The miR-141/neuropilin-1 axis is associated with the clinicopathology and contributes to the growth and metastasis of pancreatic cancer

Lixin Ma; Bo Zhai; Huaqiang Zhu; Weidong Li; Wenjing Jiang; Liwang Lei; Shujun Zhang; Haiquan Qiao; Xian Jiang; Xueying Sun

doi:10.1186/s12935-019-0963-2

The miR-141/neuropilin-1 axis is associated with the clinicopathology and contributes to the growth and metastasis of pancreatic cancer

Cancer Cell Int. 2019 Sep 27:19:248. doi: 10.1186/s12935-019-0963-2. eCollection 2019.

Authors

Lixin Ma¹, Bo Zhai^{2

3}, Huaqiang Zhu⁴, Weidong Li^{2

3}, Wenjing Jiang³, Liwang Lei¹, Shujun Zhang⁵, Haiquan Qiao¹, Xian Jiang^{1

3}, Xueying Sun³

Affiliations

¹ 1Department of General Surgery, The First Affiliated Hospital of Harbin Medical University, Harbin, 150001 China.
² 2Department of General Surgery, The Fourth Affiliated Hospital of Harbin Medical University, Harbin, 150001 China.
³ 3The Hepatosplenic Surgery Center, The First Affiliated Hospital of Harbin Medical University, Harbin, 150001 China.
⁴ 4Department of Hepatobiliary Surgery, Shandong Provincial Hospital, Jinan, 250021 China.
⁵ 5Department of Pathology, The Fourth Affiliated Hospital of Harbin Medical University, Harbin, 150001 China.

Abstract

Background: Neuropilin-1 (NRP-1) is a non-tyrosine kinase receptor interacting with multiple signaling pathways that underpin the biological behavior and fate of cancer cells. However, in pancreatic cancer, the mechanisms underlying the function of NRP-1 in cell proliferation and metastasis and the involvement of regulatory upstream miRNAs remain unclear.
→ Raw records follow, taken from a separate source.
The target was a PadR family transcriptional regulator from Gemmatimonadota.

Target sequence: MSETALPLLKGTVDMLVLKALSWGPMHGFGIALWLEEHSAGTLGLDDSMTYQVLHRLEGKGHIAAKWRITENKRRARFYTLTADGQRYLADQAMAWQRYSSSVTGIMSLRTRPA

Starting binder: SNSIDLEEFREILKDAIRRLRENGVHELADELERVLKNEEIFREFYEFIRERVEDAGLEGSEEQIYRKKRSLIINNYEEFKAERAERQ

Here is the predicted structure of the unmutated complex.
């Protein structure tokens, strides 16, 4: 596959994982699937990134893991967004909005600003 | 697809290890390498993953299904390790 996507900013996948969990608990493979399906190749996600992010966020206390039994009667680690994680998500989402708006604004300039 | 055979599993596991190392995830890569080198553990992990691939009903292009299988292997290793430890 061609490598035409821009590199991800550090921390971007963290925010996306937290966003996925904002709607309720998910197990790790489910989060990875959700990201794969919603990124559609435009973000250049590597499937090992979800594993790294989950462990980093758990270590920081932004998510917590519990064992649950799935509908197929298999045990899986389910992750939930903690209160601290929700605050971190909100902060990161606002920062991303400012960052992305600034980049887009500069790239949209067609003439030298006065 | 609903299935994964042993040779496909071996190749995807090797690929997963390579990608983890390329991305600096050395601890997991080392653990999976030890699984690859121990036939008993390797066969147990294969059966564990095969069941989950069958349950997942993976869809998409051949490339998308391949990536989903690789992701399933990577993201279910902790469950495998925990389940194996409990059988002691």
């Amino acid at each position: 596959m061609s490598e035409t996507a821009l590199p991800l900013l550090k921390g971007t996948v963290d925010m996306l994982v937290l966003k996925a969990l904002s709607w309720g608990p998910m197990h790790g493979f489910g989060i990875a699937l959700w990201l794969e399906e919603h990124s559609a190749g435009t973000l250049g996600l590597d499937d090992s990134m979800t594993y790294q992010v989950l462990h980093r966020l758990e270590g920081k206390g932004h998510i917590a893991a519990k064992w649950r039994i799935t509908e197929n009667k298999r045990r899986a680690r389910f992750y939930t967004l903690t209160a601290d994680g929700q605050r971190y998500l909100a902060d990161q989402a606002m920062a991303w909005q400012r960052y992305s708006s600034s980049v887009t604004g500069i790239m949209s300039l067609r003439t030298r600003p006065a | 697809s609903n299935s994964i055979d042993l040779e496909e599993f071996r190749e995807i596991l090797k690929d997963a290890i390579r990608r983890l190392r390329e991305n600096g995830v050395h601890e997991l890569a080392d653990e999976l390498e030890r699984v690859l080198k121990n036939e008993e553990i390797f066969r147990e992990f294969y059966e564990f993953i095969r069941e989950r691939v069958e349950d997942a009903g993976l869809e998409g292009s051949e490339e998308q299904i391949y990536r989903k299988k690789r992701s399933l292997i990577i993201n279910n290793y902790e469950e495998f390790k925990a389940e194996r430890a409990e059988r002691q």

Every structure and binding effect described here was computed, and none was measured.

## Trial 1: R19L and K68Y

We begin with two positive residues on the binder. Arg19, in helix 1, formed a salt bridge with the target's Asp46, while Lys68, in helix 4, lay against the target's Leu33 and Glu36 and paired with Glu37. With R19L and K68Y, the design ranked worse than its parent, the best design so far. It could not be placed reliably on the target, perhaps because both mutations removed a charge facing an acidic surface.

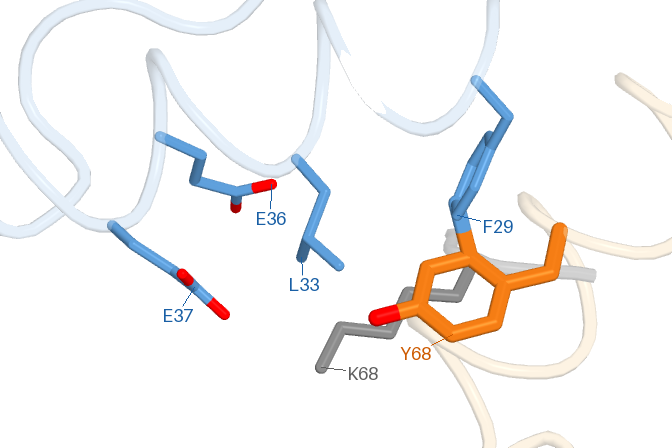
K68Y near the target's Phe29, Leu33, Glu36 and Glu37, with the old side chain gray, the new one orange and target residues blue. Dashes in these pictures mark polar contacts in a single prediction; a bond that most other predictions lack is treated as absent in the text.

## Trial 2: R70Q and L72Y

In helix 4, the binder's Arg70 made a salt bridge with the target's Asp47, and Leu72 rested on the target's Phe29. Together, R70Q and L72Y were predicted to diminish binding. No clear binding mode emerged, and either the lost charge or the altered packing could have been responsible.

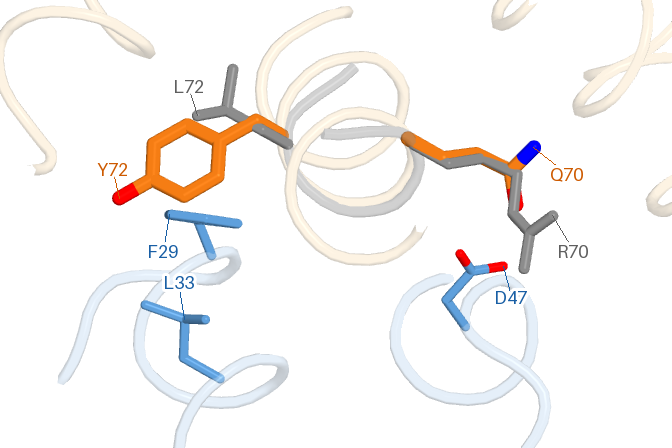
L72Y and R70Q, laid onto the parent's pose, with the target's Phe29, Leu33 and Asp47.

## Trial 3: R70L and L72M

Methods: Potential miRNAs were mined by using multiple bioinformatics prediction tools and validated by luciferase assays. The expression of NRP-1 and miRNA-141 (miR-141) in pancreatic tissues and cells was examined by immunohistochemistry, immunoblotting and/or real-time RT-PCR. Stable transfected cells depleted of NRP-1 were generated, and regulatory effects of miR-141 were investigated by transfecting cells with miR-141 mimics and anti-miR-141. Assays of cell viability, proliferation, cell cycle distribution, transwell migration and cell scratch were employed. Xenograft tumor models were established to assess the effects of NRP-1 depletion on tumorigenesis and liver metastasis, and therapeutic effects of miR-141 on tumor growth. The role of miR-141/NRP-1 axis in regulating epithelial-mesenchymal transition (EMT) by co-interacting the TGF-β pathway was examined.

Results: In this study, of 12 candidate miRNAs identified, miR-141 showed the strongest ability to regulate NRP-1. In pancreatic cancer tissues and cells, the expression level of NRP-1 was negatively correlated with that of miR-141. NRP-1 was highly expressed in pancreatic cancer tissues compared with normal pancreatic tissues, and its expression levels were positively correlated with tumor grade, lymph metastasis and AJCC staging. NRP-1 depletion inhibited cell proliferation by inducing cell cycle arrest at the G0/G1 phase through upregulating p27 and downregulating cyclin E and cyclin-dependent kinase 2, and reduced cell migration by inhibiting EMT through upregulating E-cadherin and downregulating Snail and N-cadherin. Through downregulating NRP-1, miR-141 mimics showed a similar effect as NRP-1 depletion on cell proliferation and migration. NRP-1 depletion suppressed tumor growth and liver metastasis and miR-141 mimics inhibited the growth of established tumors in mice. NRP-1 depletion and/or miR-141 mimics inhibited the activation of the TGF-β pathway stimulated by TGF-β ligand.

Conclusions: The present results indicate that NRP-1 is negatively regulated by miR-141 and the miR-141/NRP-1 axis may serve as potentially valuable biomarkers and therapeutic targets for pancreatic cancer.

Keywords: Cellular signaling; Epithelial–mesenchymal transition; Metastasis; MicroRNA-141; Neuropilin-1; Pancreatic cancer; Proliferation; Transforming growth factor β.